First let's simulate some data for a logistic regression with fixed and random parts:
set.seed(1)
n <- 100
x <- runif(n)
z <- sample(c(0,1), n, replace=TRUE)
b <- rnorm(2)
beta <- c(0.4, 0.8)
X <- model.matrix(~x)
Z <- cbind(z, 1-z)
eta <- X%*%beta + Z%*%b
pr <- 1/(1+exp(-eta))
y <- rbinom(n, 1, pr)
If we just wanted to fit a Logistic regression with no random parts, we could use the glm
function:
glm(y~x, family="binomial")
glm(y~x, family="binomial")$coefficients
# (Intercept) x
# -0.2992785 2.1429825
Or constructing our own function of the log-likelihood
$$ \log\text{L}(\boldsymbol{\beta}) = \sum_{i=1}^n y_i \log \Lambda(\eta_i) + (1-y_i)\log(1-\Lambda(\eta_i)) $$
where $\Lambda(\eta_i)=\frac{1}{1+\exp(-\eta_i)}$ and $\eta_i=\boldsymbol{X_i' \beta}$
and use optim()
to estimate the parameters that maximize it, as in the following example code:
ll.no.random <- function(theta,X,y){
beta <- theta[1:ncol(X)]
eta <- X%*%beta
p <- 1/(1+exp(-eta))
ll <- sum( y*log(p) + (1-y)*log(1-p) )
-ll
}
optim(c(0,1), ll.no.random, X=X, y=y)
optim(c(0,1), ll.no.random, X=X, y=y)$par
# -0.2992456 2.1427484
which of course gives the same estimates and maximizes the log-likelihood for the same value.

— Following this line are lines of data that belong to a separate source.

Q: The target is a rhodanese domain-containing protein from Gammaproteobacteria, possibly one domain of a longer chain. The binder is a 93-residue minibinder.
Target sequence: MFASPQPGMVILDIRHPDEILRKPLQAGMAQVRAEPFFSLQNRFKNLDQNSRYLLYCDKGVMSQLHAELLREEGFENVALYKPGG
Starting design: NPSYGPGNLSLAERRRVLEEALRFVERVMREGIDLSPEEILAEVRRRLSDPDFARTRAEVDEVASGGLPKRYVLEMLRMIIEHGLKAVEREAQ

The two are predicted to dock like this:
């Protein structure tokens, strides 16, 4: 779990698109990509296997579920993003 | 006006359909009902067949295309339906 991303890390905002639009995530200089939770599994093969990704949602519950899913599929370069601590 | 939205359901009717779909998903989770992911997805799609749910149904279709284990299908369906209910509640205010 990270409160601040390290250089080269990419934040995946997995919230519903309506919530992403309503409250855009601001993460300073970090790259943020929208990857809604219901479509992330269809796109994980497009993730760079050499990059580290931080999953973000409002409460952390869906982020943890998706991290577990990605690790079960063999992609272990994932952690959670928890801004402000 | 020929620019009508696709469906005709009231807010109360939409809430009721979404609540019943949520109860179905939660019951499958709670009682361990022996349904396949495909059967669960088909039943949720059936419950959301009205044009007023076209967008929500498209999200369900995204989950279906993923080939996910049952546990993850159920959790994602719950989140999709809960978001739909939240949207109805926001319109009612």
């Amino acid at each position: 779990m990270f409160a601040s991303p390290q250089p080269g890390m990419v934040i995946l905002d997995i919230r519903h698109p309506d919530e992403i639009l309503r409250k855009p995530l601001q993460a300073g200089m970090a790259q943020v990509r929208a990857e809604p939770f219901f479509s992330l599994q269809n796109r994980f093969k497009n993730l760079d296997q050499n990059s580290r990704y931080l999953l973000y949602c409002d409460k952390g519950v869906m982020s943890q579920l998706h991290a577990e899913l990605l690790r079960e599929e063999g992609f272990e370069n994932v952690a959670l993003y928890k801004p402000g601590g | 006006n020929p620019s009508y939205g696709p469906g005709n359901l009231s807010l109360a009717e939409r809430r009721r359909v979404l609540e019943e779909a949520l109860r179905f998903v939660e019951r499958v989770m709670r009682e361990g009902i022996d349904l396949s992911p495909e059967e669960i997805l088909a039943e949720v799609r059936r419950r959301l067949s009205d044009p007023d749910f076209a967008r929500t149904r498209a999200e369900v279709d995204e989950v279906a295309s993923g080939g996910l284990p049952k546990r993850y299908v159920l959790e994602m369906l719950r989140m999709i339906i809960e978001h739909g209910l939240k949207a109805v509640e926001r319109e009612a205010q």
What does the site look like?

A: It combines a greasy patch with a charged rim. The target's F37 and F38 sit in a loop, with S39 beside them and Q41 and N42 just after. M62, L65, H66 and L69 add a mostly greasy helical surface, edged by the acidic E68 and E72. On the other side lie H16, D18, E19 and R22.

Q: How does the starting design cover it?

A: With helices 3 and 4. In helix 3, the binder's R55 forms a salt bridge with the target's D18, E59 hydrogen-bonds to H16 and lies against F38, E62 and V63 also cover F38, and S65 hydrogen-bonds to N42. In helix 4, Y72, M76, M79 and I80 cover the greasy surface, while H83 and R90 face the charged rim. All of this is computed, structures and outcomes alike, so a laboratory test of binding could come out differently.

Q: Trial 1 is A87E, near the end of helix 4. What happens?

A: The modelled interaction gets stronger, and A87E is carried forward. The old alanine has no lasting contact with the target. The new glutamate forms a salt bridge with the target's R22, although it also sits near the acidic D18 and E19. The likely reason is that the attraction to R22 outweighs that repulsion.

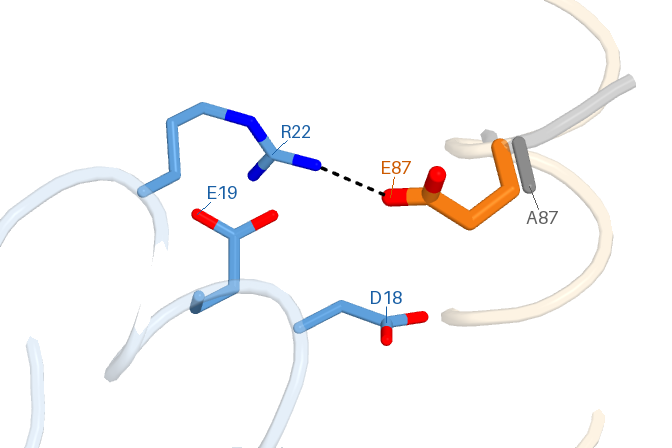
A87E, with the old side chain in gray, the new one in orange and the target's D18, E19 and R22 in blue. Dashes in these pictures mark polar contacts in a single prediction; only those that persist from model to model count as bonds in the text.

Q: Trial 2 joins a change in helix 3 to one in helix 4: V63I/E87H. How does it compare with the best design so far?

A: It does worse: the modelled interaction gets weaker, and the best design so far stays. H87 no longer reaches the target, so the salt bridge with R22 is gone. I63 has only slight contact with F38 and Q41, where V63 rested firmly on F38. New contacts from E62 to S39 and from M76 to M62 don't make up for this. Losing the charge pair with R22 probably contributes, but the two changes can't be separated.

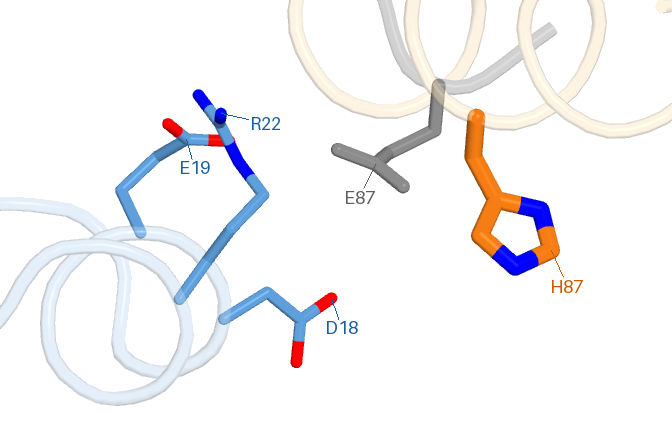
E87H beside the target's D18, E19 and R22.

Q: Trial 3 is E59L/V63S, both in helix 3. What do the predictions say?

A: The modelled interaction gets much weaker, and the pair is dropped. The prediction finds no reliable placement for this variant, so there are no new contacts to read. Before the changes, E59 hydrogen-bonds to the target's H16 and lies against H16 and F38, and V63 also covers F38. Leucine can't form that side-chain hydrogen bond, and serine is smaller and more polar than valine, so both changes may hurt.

For mixed effects, we would want something like
library(lme4)
glmer(y~x + (1|z), family="binomial")
But how can we do the same with our own function? Since the likelihood is
$$ L = \prod_{j=1}^J \int \text{Pr}(y_{1j},...,y_{n_jj}|\boldsymbol{x}, b_j) f(b_j)db_j $$
and the integral has no closed-form expression, we need to use numerical integration like Gaussian Quadrature. We can use the package statmod
to get some quadratures, say 10
library(statmod)
gq <- gauss.quad(10)
w <- gq$weights
g <- gq$nodes
UPDATE: Using these quadrature locations $g_r$ and weights $w_r$ for the $r=1,...,R$ ($R=10$ here), we can approximate the integral over $b_j$ by a sum of the $R$ terms with $g_r$ substituted for $b_j$ and the whole term multiplied by the respective weights $w_r$. Thus, our likelihood function should be now
$$ L = \prod_{j=1}^J \sum_{r=1}^{R} Pr (y_{1j},...,y_{n_jj} | \boldsymbol{x}, b_j=g_r ) w_r $$
Also, we need to account for the variance of the random part, I read that this can be achieved by replacing the $b_j \sim N(0,\sigma_b^2)$ in our $\eta$ function with $\sigma_j \theta_j$ where $\theta_j \sim N(0,1)$, so in the likelihood function above we actually replace $\theta$'s with $g$'s and not $\beta$'s.
One computational issue I don't get is how to substitute the terms since the vectors won't be of the same length. But probably I don't understand that, because I'm missing something crucial here, or misunderstood how this method works.